A human eye has a fixed distance deye = 2.40 cm between its lens and retina. The

Question

A human eye has a fixed distance deye = 2.40 cm between its lens and retina. The eye muscles adjust focus by changing the focal length feye of the lens.

a) Calculate the range of feye for an eye with good vision, able to focus from 25.0 cm away to infinity.

b) An imperfect eye can only focus on objects closer than 86.0 cm away. Is it nearsighted or farsighted? What is the power in diopters of a corrective lens placed 2.00 cm in front of the eye?
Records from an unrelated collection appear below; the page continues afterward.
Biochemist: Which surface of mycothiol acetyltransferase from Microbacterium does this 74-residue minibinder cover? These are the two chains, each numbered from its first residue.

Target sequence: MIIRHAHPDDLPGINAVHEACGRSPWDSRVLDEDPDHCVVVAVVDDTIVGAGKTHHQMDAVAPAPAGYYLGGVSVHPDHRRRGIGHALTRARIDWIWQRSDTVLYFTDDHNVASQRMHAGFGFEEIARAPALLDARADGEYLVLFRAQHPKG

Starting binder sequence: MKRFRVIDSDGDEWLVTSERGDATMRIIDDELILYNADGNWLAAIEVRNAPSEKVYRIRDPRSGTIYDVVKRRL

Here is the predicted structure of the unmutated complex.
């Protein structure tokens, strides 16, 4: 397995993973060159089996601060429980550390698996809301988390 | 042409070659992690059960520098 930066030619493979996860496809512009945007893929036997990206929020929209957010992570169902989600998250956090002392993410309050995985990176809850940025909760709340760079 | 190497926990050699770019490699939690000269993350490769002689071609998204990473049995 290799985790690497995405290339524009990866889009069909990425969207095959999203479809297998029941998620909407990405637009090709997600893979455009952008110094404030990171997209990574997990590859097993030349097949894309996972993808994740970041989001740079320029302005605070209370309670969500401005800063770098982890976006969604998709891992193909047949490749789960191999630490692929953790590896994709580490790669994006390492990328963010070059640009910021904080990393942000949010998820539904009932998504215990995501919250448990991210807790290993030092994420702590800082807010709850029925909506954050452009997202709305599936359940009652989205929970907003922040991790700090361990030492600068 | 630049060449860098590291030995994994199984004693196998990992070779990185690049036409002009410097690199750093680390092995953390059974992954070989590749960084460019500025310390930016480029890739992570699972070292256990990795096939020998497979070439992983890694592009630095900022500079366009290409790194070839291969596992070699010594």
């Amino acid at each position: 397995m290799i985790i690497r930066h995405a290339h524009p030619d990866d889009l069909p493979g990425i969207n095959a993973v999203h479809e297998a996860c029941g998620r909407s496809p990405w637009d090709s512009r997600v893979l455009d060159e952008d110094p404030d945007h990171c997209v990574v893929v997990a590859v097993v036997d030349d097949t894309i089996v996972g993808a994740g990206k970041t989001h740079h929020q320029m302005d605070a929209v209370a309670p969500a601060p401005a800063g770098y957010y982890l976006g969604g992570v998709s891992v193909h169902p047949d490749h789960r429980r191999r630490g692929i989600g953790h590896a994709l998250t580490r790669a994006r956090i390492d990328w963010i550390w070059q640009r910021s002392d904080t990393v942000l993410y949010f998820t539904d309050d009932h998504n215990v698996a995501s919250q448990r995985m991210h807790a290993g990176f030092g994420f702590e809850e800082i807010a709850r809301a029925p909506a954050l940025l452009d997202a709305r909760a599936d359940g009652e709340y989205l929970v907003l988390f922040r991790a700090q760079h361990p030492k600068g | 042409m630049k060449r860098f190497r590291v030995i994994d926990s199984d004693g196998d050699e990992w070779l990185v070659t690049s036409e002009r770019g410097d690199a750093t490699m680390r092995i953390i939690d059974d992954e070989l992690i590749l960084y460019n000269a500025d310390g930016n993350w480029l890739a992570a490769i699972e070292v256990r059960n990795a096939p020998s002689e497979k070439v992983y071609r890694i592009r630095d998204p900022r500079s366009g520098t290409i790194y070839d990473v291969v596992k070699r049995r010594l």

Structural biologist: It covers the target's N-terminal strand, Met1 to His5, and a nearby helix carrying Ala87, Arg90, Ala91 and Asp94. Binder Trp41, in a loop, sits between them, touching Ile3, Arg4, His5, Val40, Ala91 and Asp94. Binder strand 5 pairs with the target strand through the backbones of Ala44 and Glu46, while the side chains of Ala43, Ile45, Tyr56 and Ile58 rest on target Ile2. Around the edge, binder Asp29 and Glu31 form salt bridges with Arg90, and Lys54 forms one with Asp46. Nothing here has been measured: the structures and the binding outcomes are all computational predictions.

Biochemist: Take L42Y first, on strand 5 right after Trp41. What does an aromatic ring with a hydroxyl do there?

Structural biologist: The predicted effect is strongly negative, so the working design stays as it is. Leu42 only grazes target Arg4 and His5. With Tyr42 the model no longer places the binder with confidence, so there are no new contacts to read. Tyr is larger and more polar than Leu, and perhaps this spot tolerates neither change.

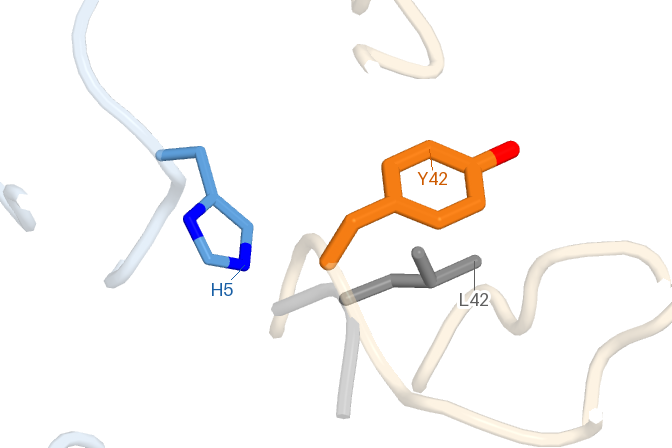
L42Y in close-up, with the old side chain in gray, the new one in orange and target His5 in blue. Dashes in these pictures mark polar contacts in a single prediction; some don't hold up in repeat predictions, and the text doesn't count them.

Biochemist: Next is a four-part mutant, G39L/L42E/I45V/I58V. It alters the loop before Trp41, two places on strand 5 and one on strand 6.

c) Consider an eye under water (see Sec 25-2), which causes its focal length to become about feye = 72.0 cm. What focal length corrective lens placed 2.00 cm in front of the eye will bring objects at infinity into focus? Hint: The image formed by the first lens becomes the object for the second lens.

Explanation / Answer

Part A)

Apply 1/f = 1/p + 1/q

For the near vision...

1/f = 1/25 + 1/2.4

f = 2.19 cm

For the far vision

1/f = 1/infinity + 1/2.4

f = 2.4 cm

Thus the range is 2.19 cm to 2.4 cm

Part B)

The eye is farsighted

We need to take objects at 25 cm and focus them at 86 cm in front of the eye.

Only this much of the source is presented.